[Stored items]
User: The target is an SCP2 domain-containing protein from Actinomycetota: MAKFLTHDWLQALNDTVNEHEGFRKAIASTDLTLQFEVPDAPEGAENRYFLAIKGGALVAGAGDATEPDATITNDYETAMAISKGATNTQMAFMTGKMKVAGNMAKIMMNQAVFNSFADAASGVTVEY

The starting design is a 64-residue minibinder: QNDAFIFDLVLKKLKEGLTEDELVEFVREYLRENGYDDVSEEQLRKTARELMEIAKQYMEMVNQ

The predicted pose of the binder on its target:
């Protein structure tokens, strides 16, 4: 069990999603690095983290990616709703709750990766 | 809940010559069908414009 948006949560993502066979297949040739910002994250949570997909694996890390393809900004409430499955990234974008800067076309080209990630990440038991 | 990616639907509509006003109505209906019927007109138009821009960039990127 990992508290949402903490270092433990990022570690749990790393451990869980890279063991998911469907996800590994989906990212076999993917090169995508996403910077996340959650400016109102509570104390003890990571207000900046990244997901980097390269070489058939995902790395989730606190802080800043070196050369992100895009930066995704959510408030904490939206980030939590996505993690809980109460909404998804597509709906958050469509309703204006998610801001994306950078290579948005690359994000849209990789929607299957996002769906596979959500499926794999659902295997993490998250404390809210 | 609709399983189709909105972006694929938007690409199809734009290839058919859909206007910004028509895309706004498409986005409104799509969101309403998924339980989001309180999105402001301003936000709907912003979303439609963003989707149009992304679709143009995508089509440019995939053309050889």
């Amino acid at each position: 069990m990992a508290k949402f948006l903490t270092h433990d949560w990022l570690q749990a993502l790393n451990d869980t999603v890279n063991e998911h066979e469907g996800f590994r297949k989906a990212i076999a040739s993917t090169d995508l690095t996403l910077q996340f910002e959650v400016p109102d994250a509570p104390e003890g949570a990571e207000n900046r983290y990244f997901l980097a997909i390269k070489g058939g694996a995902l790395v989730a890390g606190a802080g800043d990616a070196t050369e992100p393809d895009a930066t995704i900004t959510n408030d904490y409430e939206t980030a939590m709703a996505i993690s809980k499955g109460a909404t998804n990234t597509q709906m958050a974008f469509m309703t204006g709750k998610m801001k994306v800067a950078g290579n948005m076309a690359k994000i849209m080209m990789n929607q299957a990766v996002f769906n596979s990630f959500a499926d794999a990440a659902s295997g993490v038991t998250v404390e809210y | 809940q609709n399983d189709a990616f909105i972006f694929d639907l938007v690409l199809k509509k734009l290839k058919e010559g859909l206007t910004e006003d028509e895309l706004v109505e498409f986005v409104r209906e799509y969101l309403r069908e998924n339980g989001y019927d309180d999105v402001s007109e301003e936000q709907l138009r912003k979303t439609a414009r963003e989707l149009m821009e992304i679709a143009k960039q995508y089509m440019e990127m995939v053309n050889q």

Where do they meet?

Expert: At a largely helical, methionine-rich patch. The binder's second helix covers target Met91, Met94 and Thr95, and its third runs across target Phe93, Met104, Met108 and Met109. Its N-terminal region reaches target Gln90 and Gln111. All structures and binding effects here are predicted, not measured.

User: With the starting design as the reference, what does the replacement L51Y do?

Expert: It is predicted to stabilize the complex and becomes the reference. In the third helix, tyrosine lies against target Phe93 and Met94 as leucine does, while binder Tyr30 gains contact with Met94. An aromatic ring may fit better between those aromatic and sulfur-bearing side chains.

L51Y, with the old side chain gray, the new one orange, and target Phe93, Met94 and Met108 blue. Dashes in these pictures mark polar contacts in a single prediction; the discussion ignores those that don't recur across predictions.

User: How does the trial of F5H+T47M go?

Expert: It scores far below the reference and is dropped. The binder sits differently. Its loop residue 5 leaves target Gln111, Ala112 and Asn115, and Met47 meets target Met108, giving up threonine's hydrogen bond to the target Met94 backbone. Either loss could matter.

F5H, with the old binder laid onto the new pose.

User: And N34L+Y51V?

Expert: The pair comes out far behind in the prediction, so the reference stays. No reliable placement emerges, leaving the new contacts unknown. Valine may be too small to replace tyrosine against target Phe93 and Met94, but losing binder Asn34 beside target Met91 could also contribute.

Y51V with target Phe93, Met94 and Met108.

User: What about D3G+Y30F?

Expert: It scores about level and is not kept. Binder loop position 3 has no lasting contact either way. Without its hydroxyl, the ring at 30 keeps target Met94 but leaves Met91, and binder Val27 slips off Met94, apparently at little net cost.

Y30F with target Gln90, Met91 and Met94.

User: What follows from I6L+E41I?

What you will do:
Only the lines from the one containing "Expert: It scores about" through the end of the records above belong in the output, each exactly as it stands, both ends included.

Final answer:
Expert: It scores about level and is not kept. Binder loop position 3 has no lasting contact either way. Without its hydroxyl, the ring at 30 keeps target Met94 but leaves Met91, and binder Val27 slips off Met94, apparently at little net cost.

Y30F with target Gln90, Met91 and Met94.

User: What follows from I6L+E41I?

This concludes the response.